Rag’n’Bone Man – ‘Human’ Review

Rory Graham’s debut album is at once modern and classic, fusing blues, hip-hop and vintage sounds with a pop attitude

Rory Graham has been honing his craft for 15 years, from his teens as rapper Rag’n’Bonez in his native Uckfield to open mic hero in nearby Brighton, where he began busting out one of the strongest modern blues vocals to ever shake the south coast. That it’s taken him this long to release his debut seems strange, but in many ways Graham’s story is similar to that of Paloma Faith – another homegrown talent who spent a decade knocking about with a 1950s-styled garage covers band, the Penetrators, before breaking through into megastardom. Although it took Faith a few albums to be noticed by the Brit Awards voting panel, Rag’n’Bone Man has already scored his first gong, the 2017 Critics Choice Award, following in the footsteps of James Bay, Sam Smith and Jack Garratt.

Read More: Rag’n’Bone Man – The Full NME Cover Interview

‘Human’ references all three artists, from the sleek pop nous of Smith and the vintage nods of Bay to the experimental looping of Garratt. The heady title track melds all three, mixing up beats, blues and moody production, but it’s the brute force of his vocals that carries the record.
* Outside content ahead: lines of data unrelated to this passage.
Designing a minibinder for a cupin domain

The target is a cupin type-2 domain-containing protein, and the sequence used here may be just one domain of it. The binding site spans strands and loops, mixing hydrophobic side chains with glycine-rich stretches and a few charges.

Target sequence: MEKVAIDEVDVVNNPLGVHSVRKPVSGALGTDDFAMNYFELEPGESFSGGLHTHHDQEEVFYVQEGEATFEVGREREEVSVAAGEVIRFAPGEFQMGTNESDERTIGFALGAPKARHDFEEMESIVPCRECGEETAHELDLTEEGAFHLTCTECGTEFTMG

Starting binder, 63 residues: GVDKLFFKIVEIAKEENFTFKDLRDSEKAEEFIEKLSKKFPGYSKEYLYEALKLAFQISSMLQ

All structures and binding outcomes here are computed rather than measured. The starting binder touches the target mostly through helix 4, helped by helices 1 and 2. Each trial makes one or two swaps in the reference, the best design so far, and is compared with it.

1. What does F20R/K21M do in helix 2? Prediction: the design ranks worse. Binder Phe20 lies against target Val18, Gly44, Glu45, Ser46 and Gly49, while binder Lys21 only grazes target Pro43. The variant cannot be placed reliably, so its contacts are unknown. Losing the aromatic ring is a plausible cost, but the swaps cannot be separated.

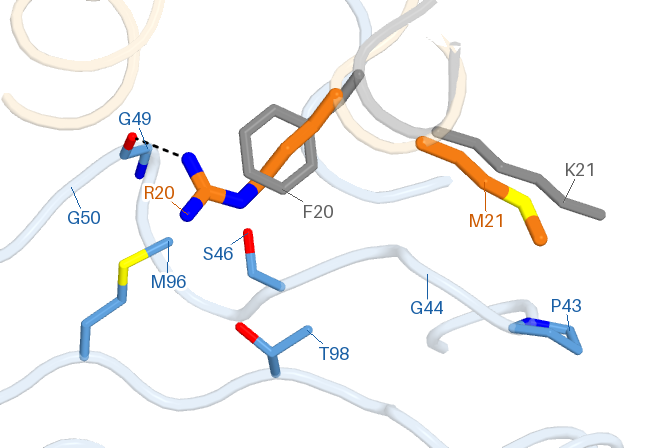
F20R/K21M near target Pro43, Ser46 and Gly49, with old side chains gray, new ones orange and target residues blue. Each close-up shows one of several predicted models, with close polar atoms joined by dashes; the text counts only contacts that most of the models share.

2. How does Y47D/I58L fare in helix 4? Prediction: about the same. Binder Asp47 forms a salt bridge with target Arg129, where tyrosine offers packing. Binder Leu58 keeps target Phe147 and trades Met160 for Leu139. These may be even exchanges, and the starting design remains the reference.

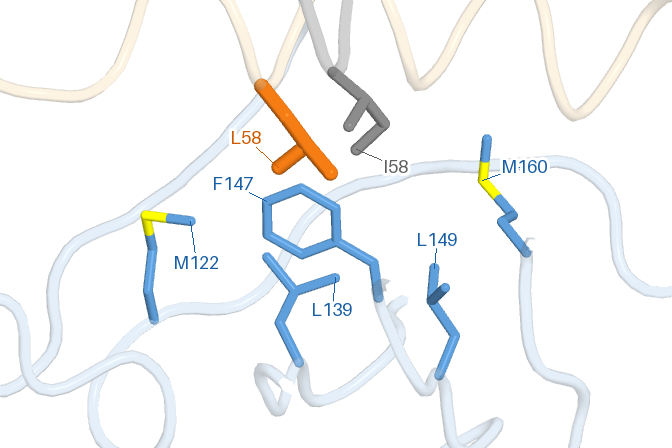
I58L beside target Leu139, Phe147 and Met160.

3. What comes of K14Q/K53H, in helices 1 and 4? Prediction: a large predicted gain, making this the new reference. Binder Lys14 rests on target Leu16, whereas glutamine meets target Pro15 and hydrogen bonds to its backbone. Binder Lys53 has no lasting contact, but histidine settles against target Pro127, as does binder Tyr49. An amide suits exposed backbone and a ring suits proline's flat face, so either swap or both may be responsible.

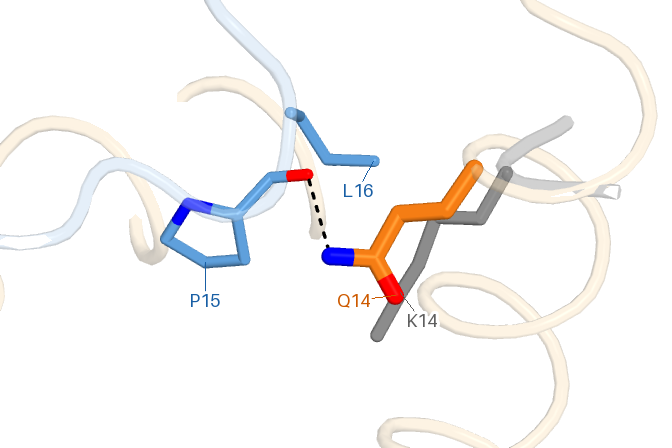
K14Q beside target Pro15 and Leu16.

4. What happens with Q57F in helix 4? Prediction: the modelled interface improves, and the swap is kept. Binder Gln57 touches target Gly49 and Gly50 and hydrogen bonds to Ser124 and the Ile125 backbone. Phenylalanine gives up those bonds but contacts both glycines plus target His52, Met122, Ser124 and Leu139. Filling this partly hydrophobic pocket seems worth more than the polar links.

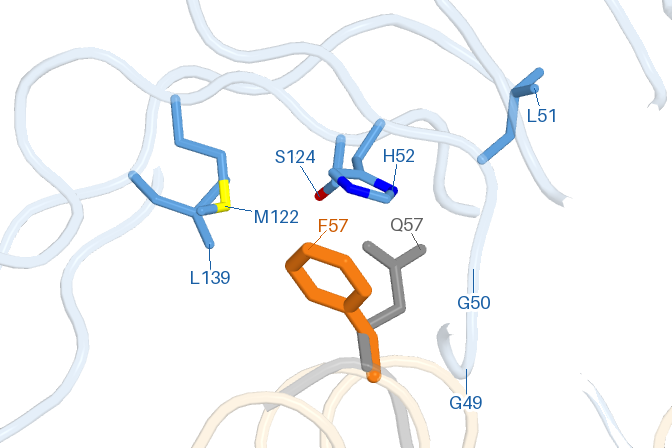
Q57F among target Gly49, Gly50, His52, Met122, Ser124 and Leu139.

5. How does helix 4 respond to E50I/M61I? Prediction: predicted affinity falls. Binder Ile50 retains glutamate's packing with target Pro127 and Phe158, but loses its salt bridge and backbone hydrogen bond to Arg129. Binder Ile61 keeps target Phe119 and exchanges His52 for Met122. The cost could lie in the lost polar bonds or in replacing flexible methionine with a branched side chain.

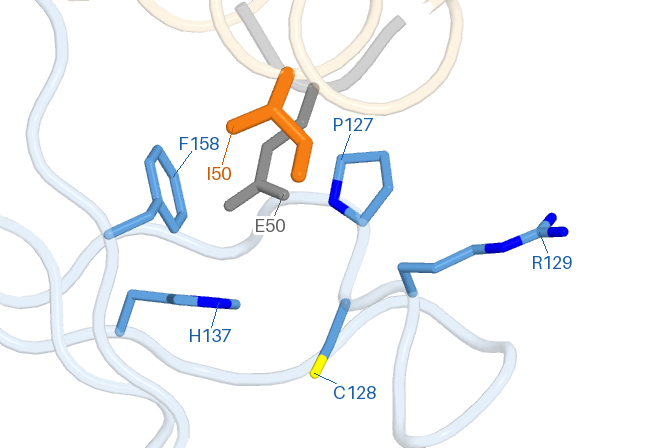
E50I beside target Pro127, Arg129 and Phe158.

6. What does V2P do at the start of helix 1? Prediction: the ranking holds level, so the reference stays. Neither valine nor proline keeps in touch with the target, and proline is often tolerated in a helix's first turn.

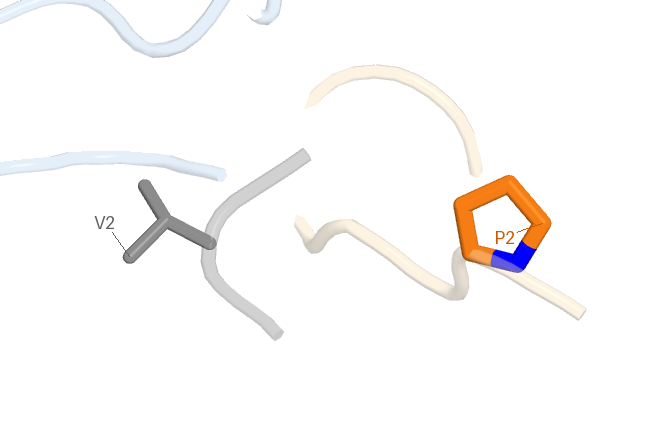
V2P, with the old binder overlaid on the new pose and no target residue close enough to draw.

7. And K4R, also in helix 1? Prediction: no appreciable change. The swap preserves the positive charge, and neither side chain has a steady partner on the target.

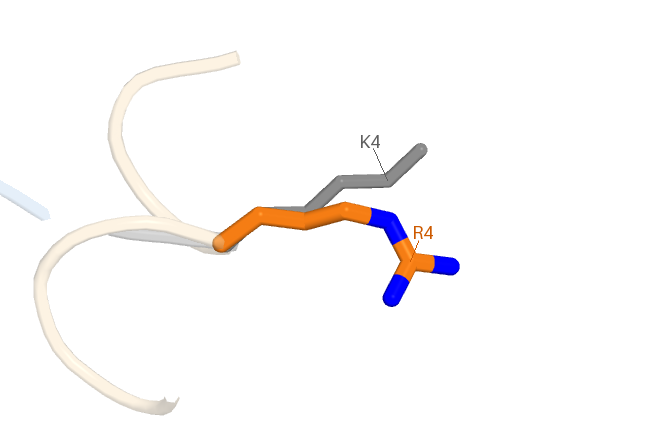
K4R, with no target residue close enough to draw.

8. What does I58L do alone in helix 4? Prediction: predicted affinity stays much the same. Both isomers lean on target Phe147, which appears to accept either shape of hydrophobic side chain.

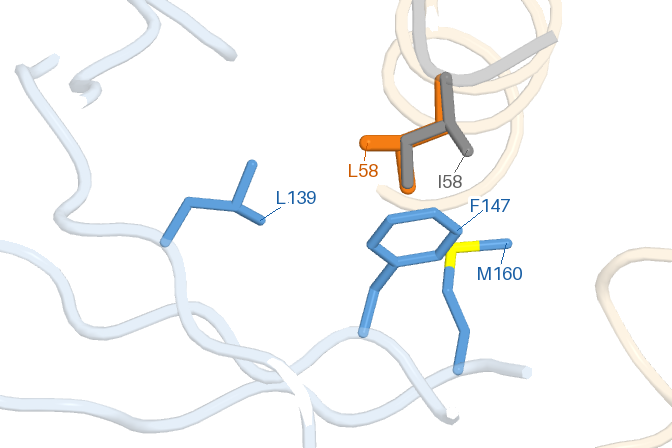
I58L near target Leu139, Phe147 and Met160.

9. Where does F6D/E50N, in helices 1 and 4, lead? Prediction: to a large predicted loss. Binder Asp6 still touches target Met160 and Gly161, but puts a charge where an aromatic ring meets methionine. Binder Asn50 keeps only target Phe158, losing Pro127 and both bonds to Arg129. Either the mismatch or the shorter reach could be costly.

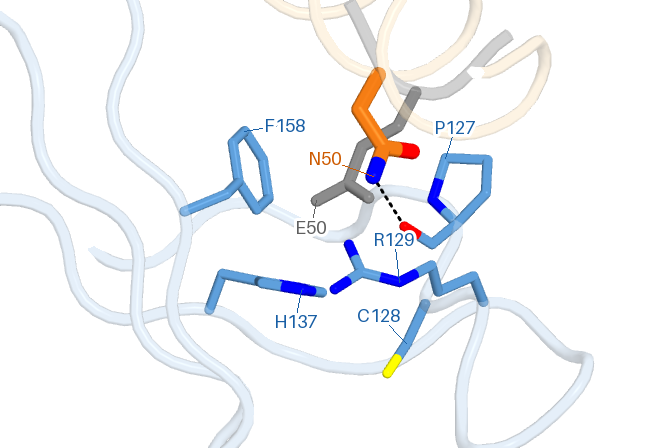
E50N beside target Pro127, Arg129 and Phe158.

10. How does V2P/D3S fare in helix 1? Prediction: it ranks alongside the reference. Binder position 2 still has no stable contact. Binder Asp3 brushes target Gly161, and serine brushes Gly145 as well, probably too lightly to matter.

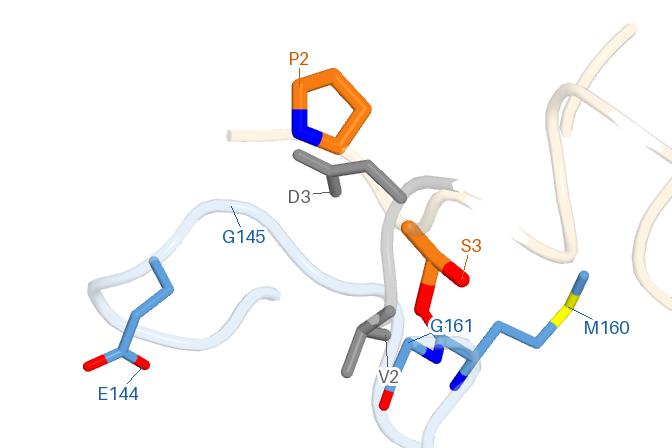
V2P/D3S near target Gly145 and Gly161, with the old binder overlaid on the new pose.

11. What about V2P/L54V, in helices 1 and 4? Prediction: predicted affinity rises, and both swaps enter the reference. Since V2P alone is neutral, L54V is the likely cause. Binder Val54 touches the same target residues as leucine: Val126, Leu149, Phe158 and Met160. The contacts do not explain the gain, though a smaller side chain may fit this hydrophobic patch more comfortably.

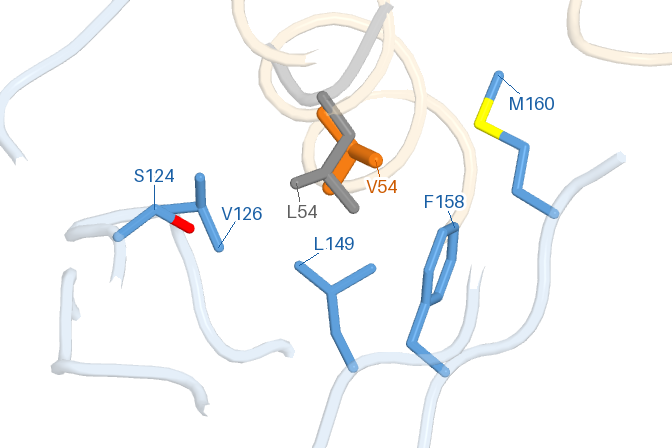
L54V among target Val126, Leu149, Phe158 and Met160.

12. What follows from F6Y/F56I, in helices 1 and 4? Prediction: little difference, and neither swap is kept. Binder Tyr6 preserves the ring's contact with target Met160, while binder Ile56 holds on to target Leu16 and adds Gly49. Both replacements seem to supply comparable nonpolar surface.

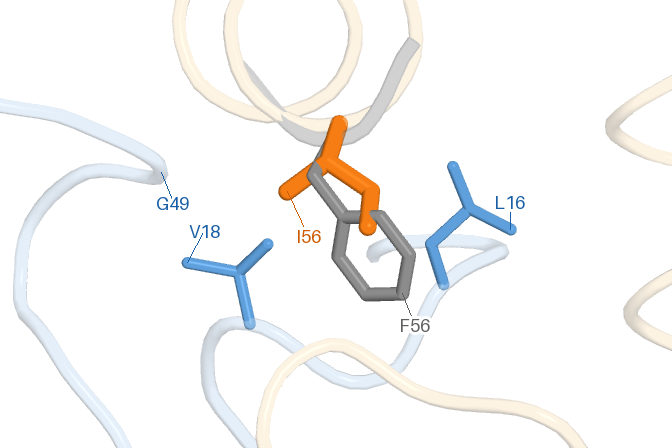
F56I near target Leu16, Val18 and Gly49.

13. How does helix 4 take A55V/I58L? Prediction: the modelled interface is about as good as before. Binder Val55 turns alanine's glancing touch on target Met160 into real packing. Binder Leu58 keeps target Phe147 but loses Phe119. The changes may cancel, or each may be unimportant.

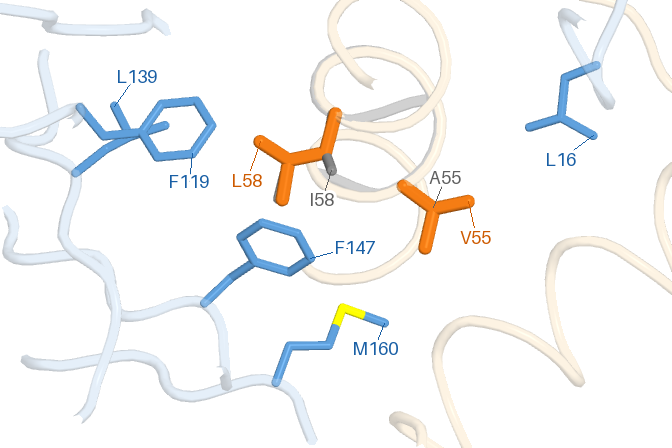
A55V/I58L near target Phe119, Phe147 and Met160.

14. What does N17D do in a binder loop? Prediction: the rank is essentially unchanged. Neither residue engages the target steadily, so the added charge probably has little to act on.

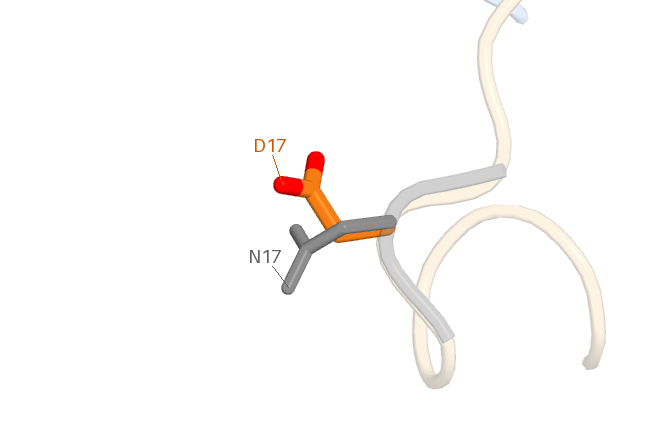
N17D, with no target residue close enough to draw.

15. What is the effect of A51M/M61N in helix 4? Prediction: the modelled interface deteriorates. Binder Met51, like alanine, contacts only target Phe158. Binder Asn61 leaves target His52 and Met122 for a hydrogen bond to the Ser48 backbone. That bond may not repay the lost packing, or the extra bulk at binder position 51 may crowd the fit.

When it comes to big, belting choruses backed with equally sizeable orchestration, Graham doesn’t muck about. ‘Grace’ brings Memphis majesty into the mix and ‘Arrow’ smacks of Amy Winehouse at her sassiest, while ‘Be The Man’ has the easiness of an Ed Sheeran melody. ‘Die Easy’, a fully a capella track, is full of Delta Blues clichés that seem out of kilter with a guy from East Sussex, but Graham’s powerful voice just about manages to override the irony.